■ **REQUIRED ACTION**
Transcribe this listing exactly; omit the pictures.

■ **THE INPUT**
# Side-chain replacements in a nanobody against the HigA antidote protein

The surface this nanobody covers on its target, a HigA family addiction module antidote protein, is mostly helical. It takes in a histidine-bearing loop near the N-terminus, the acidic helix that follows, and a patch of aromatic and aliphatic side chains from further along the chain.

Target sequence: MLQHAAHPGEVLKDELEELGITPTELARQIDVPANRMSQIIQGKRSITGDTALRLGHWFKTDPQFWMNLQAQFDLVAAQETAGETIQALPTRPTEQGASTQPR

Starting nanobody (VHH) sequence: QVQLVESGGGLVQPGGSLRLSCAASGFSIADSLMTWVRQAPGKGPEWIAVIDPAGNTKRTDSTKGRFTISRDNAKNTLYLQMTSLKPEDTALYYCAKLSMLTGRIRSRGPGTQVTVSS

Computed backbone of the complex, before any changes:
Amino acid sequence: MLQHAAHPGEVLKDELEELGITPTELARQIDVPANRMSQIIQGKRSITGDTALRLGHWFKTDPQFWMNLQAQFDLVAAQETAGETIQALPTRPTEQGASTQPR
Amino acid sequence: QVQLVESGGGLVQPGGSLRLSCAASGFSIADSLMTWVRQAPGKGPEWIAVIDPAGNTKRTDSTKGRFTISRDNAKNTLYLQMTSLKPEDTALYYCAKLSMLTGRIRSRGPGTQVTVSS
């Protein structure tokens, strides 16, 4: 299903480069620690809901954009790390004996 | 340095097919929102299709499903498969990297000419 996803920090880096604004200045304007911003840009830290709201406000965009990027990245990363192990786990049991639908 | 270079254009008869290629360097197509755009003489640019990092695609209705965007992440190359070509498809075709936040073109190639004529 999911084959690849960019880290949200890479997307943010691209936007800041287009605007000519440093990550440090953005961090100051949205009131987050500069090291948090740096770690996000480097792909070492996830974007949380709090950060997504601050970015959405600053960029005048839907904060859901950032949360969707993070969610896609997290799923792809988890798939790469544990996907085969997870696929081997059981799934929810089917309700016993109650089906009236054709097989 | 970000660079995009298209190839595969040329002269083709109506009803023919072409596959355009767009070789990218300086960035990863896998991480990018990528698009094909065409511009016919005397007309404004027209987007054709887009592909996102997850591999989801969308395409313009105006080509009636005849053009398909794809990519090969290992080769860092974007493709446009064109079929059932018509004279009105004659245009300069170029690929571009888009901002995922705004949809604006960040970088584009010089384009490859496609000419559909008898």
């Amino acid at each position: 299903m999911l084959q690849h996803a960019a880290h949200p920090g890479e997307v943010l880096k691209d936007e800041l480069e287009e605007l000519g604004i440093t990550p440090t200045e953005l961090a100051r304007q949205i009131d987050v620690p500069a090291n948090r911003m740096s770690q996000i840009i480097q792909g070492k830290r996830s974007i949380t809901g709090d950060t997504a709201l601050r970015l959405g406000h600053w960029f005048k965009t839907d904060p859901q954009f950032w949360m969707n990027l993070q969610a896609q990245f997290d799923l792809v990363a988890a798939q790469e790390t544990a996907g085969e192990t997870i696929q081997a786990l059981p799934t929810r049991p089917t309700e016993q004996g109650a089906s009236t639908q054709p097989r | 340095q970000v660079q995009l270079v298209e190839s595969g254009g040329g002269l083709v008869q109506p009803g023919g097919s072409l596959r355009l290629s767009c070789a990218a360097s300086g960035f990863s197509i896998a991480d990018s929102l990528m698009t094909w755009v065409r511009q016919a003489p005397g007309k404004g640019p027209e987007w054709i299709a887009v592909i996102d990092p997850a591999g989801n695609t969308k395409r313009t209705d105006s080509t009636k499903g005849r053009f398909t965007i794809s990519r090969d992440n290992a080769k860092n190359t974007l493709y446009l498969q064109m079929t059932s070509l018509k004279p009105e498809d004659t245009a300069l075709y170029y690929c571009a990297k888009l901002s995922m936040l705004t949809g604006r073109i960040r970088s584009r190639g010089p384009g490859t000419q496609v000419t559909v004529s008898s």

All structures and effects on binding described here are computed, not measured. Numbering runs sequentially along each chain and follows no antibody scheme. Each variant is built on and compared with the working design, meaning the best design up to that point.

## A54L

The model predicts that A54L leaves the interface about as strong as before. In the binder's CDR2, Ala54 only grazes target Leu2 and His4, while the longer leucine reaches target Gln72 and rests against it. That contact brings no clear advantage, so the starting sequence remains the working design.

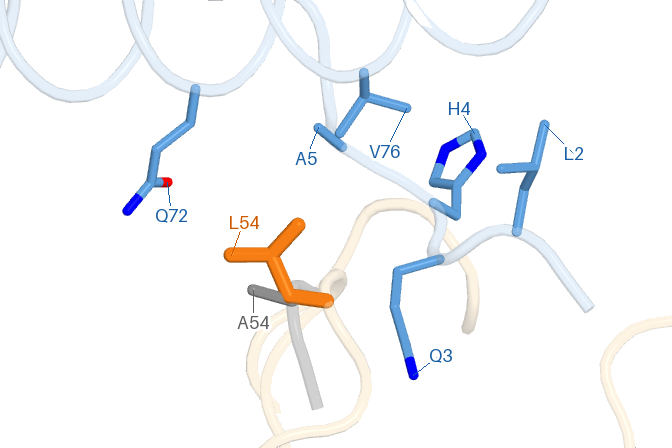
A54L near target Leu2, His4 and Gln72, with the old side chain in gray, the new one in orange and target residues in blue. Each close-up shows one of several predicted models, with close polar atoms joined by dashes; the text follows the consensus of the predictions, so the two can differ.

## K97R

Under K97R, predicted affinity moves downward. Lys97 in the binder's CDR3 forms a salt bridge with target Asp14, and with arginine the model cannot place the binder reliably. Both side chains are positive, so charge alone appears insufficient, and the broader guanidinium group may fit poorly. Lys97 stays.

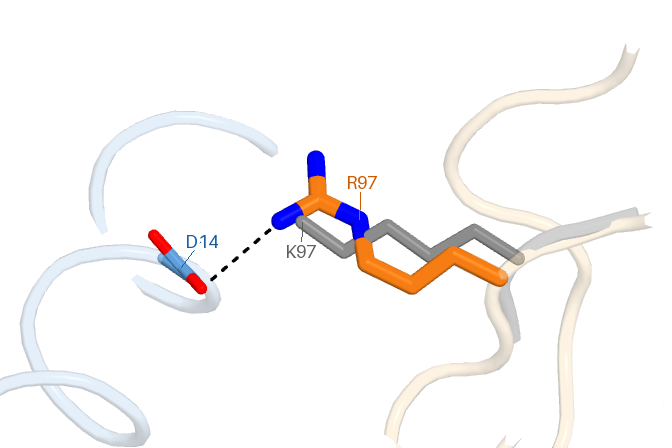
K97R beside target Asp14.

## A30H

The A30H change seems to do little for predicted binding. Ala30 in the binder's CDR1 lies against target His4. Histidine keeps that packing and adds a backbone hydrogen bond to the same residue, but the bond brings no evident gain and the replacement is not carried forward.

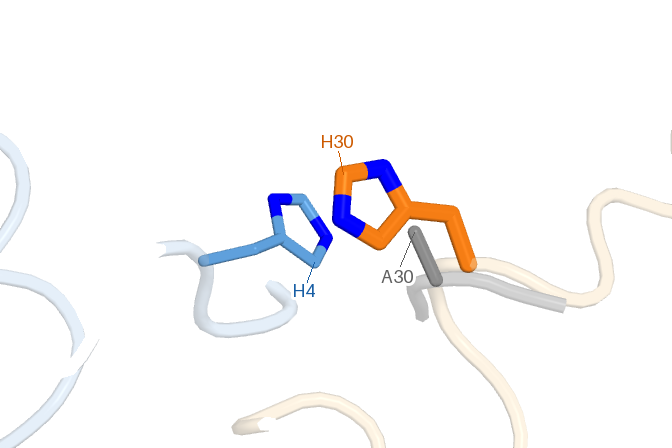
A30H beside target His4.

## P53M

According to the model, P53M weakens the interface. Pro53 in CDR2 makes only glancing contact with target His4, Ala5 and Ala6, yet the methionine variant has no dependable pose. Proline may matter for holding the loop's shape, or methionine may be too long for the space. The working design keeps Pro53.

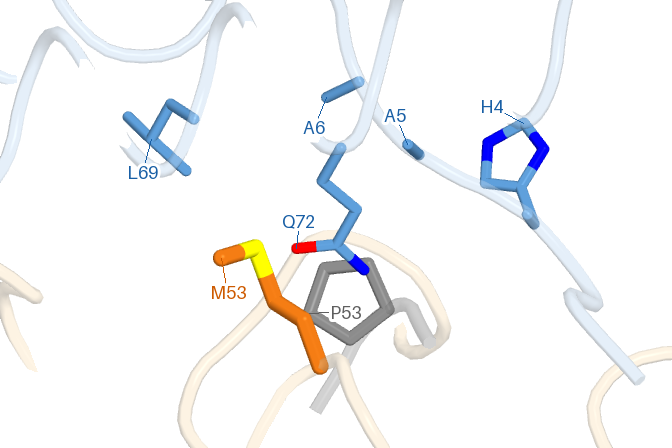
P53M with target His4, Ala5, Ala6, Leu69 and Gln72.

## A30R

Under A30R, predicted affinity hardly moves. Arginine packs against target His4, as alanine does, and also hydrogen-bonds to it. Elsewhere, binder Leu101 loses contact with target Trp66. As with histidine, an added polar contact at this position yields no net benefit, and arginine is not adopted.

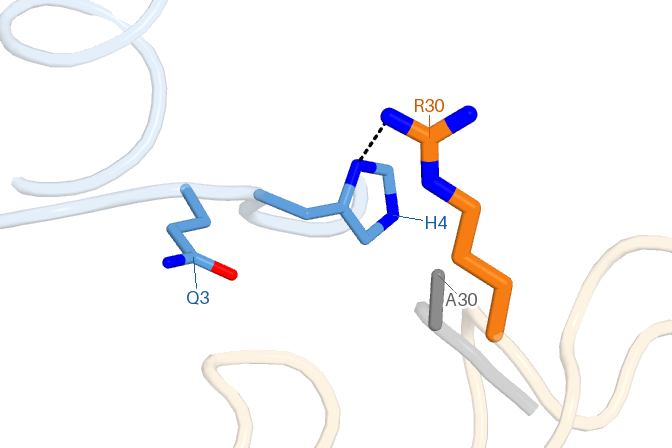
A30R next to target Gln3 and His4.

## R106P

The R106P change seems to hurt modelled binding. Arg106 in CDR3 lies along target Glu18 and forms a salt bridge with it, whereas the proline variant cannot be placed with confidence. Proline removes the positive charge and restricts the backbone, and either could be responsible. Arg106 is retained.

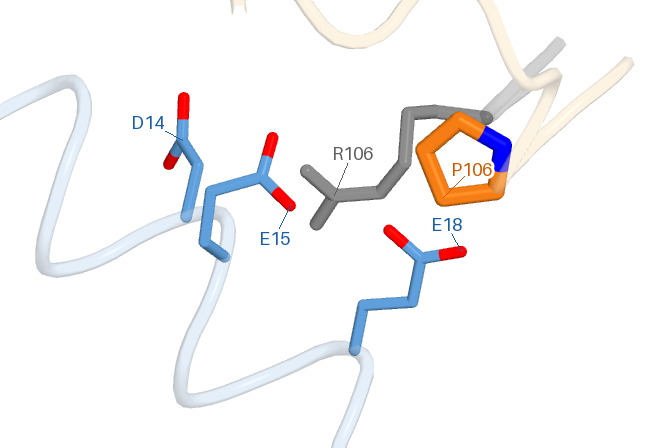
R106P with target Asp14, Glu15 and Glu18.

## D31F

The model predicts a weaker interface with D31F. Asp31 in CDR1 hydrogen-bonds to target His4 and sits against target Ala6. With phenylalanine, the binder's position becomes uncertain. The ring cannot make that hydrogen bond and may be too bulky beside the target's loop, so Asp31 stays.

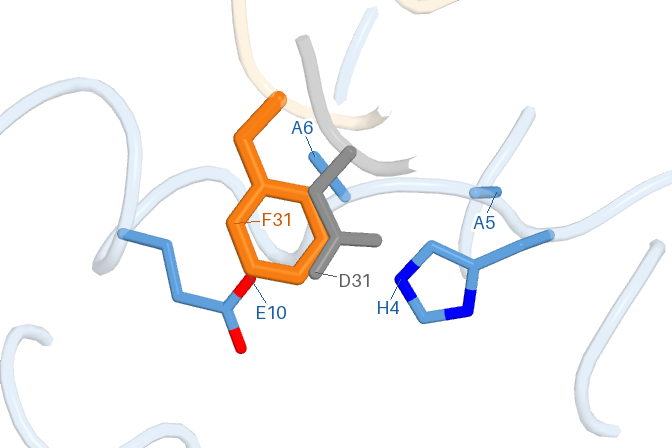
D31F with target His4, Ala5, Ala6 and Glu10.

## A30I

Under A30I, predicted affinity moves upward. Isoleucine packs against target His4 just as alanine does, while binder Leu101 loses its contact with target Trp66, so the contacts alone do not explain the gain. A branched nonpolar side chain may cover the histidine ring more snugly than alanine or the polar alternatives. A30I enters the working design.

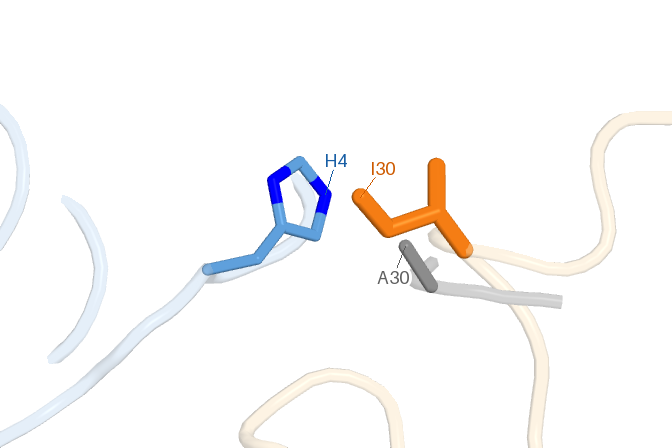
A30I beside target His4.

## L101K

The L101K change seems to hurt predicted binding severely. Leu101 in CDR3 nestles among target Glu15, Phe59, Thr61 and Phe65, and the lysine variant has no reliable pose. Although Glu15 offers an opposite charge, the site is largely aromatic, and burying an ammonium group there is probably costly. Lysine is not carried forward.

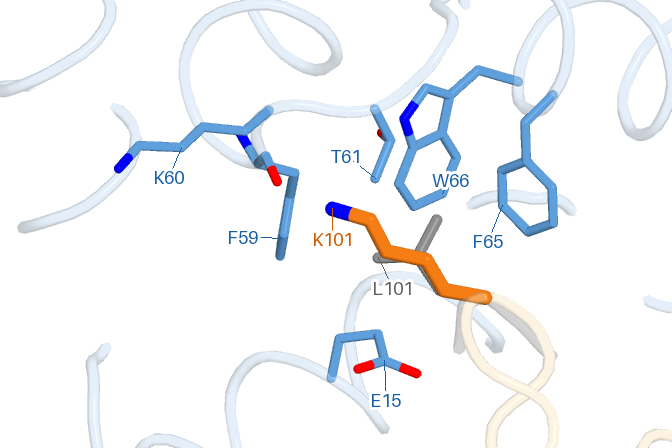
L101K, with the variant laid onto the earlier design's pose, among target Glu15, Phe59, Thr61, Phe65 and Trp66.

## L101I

■ **TASK SOLUTION**
# Side-chain replacements in a nanobody against the HigA antidote protein

The surface this nanobody covers on its target, a HigA family addiction module antidote protein, is mostly helical. It takes in a histidine-bearing loop near the N-terminus, the acidic helix that follows, and a patch of aromatic and aliphatic side chains from further along the chain.

Target sequence: MLQHAAHPGEVLKDELEELGITPTELARQIDVPANRMSQIIQGKRSITGDTALRLGHWFKTDPQFWMNLQAQFDLVAAQETAGETIQALPTRPTEQGASTQPR

Starting nanobody (VHH) sequence: QVQLVESGGGLVQPGGSLRLSCAASGFSIADSLMTWVRQAPGKGPEWIAVIDPAGNTKRTDSTKGRFTISRDNAKNTLYLQMTSLKPEDTALYYCAKLSMLTGRIRSRGPGTQVTVSS

Computed backbone of the complex, before any changes:
Amino acid sequence: MLQHAAHPGEVLKDELEELGITPTELARQIDVPANRMSQIIQGKRSITGDTALRLGHWFKTDPQFWMNLQAQFDLVAAQETAGETIQALPTRPTEQGASTQPR
Amino acid sequence: QVQLVESGGGLVQPGGSLRLSCAASGFSIADSLMTWVRQAPGKGPEWIAVIDPAGNTKRTDSTKGRFTISRDNAKNTLYLQMTSLKPEDTALYYCAKLSMLTGRIRSRGPGTQVTVSS
């Protein structure tokens, strides 16, 4: 299903480069620690809901954009790390004996 | 340095097919929102299709499903498969990297000419 996803920090880096604004200045304007911003840009830290709201406000965009990027990245990363192990786990049991639908 | 270079254009008869290629360097197509755009003489640019990092695609209705965007992440190359070509498809075709936040073109190639004529 999911084959690849960019880290949200890479997307943010691209936007800041287009605007000519440093990550440090953005961090100051949205009131987050500069090291948090740096770690996000480097792909070492996830974007949380709090950060997504601050970015959405600053960029005048839907904060859901950032949360969707993070969610896609997290799923792809988890798939790469544990996907085969997870696929081997059981799934929810089917309700016993109650089906009236054709097989 | 970000660079995009298209190839595969040329002269083709109506009803023919072409596959355009767009070789990218300086960035990863896998991480990018990528698009094909065409511009016919005397007309404004027209987007054709887009592909996102997850591999989801969308395409313009105006080509009636005849053009398909794809990519090969290992080769860092974007493709446009064109079929059932018509004279009105004659245009300069170029690929571009888009901002995922705004949809604006960040970088584009010089384009490859496609000419559909008898």
């Amino acid at each position: 299903m999911l084959q690849h996803a960019a880290h949200p920090g890479e997307v943010l880096k691209d936007e800041l480069e287009e605007l000519g604004i440093t990550p440090t200045e953005l961090a100051r304007q949205i009131d987050v620690p500069a090291n948090r911003m740096s770690q996000i840009i480097q792909g070492k830290r996830s974007i949380t809901g709090d950060t997504a709201l601050r970015l959405g406000h600053w960029f005048k965009t839907d904060p859901q954009f950032w949360m969707n990027l993070q969610a896609q990245f997290d799923l792809v990363a988890a798939q790469e790390t544990a996907g085969e192990t997870i696929q081997a786990l059981p799934t929810r049991p089917t309700e016993q004996g109650a089906s009236t639908q054709p097989r | 340095q970000v660079q995009l270079v298209e190839s595969g254009g040329g002269l083709v008869q109506p009803g023919g097919s072409l596959r355009l290629s767009c070789a990218a360097s300086g960035f990863s197509i896998a991480d990018s929102l990528m698009t094909w755009v065409r511009q016919a003489p005397g007309k404004g640019p027209e987007w054709i299709a887009v592909i996102d990092p997850a591999g989801n695609t969308k395409r313009t209705d105006s080509t009636k499903g005849r053009f398909t965007i794809s990519r090969d992440n290992a080769k860092n190359t974007l493709y446009l498969q064109m079929t059932s070509l018509k004279p009105e498809d004659t245009a300069l075709y170029y690929c571009a990297k888009l901002s995922m936040l705004t949809g604006r073109i960040r970088s584009r190639g010089p384009g490859t000419q496609v000419t559909v004529s008898s």

All structures and effects on binding described here are computed, not measured. Numbering runs sequentially along each chain and follows no antibody scheme. Each variant is built on and compared with the working design, meaning the best design up to that point.

## A54L

The model predicts that A54L leaves the interface about as strong as before. In the binder's CDR2, Ala54 only grazes target Leu2 and His4, while the longer leucine reaches target Gln72 and rests against it. That contact brings no clear advantage, so the starting sequence remains the working design.

A54L near target Leu2, His4 and Gln72, with the old side chain in gray, the new one in orange and target residues in blue. Each close-up shows one of several predicted models, with close polar atoms joined by dashes; the text follows the consensus of the predictions, so the two can differ.

## K97R

Under K97R, predicted affinity moves downward. Lys97 in the binder's CDR3 forms a salt bridge with target Asp14, and with arginine the model cannot place the binder reliably. Both side chains are positive, so charge alone appears insufficient, and the broader guanidinium group may fit poorly. Lys97 stays.

K97R beside target Asp14.

## A30H

The A30H change seems to do little for predicted binding. Ala30 in the binder's CDR1 lies against target His4. Histidine keeps that packing and adds a backbone hydrogen bond to the same residue, but the bond brings no evident gain and the replacement is not carried forward.

A30H beside target His4.

## P53M

According to the model, P53M weakens the interface. Pro53 in CDR2 makes only glancing contact with target His4, Ala5 and Ala6, yet the methionine variant has no dependable pose. Proline may matter for holding the loop's shape, or methionine may be too long for the space. The working design keeps Pro53.

P53M with target His4, Ala5, Ala6, Leu69 and Gln72.

## A30R

Under A30R, predicted affinity hardly moves. Arginine packs against target His4, as alanine does, and also hydrogen-bonds to it. Elsewhere, binder Leu101 loses contact with target Trp66. As with histidine, an added polar contact at this position yields no net benefit, and arginine is not adopted.

A30R next to target Gln3 and His4.

## R106P

The R106P change seems to hurt modelled binding. Arg106 in CDR3 lies along target Glu18 and forms a salt bridge with it, whereas the proline variant cannot be placed with confidence. Proline removes the positive charge and restricts the backbone, and either could be responsible. Arg106 is retained.

R106P with target Asp14, Glu15 and Glu18.

## D31F

The model predicts a weaker interface with D31F. Asp31 in CDR1 hydrogen-bonds to target His4 and sits against target Ala6. With phenylalanine, the binder's position becomes uncertain. The ring cannot make that hydrogen bond and may be too bulky beside the target's loop, so Asp31 stays.

D31F with target His4, Ala5, Ala6 and Glu10.

## A30I

Under A30I, predicted affinity moves upward. Isoleucine packs against target His4 just as alanine does, while binder Leu101 loses its contact with target Trp66, so the contacts alone do not explain the gain. A branched nonpolar side chain may cover the histidine ring more snugly than alanine or the polar alternatives. A30I enters the working design.

A30I beside target His4.

## L101K

The L101K change seems to hurt predicted binding severely. Leu101 in CDR3 nestles among target Glu15, Phe59, Thr61 and Phe65, and the lysine variant has no reliable pose. Although Glu15 offers an opposite charge, the site is largely aromatic, and burying an ammonium group there is probably costly. Lysine is not carried forward.

L101K, with the variant laid onto the earlier design's pose, among target Glu15, Phe59, Thr61, Phe65 and Trp66.

## L101I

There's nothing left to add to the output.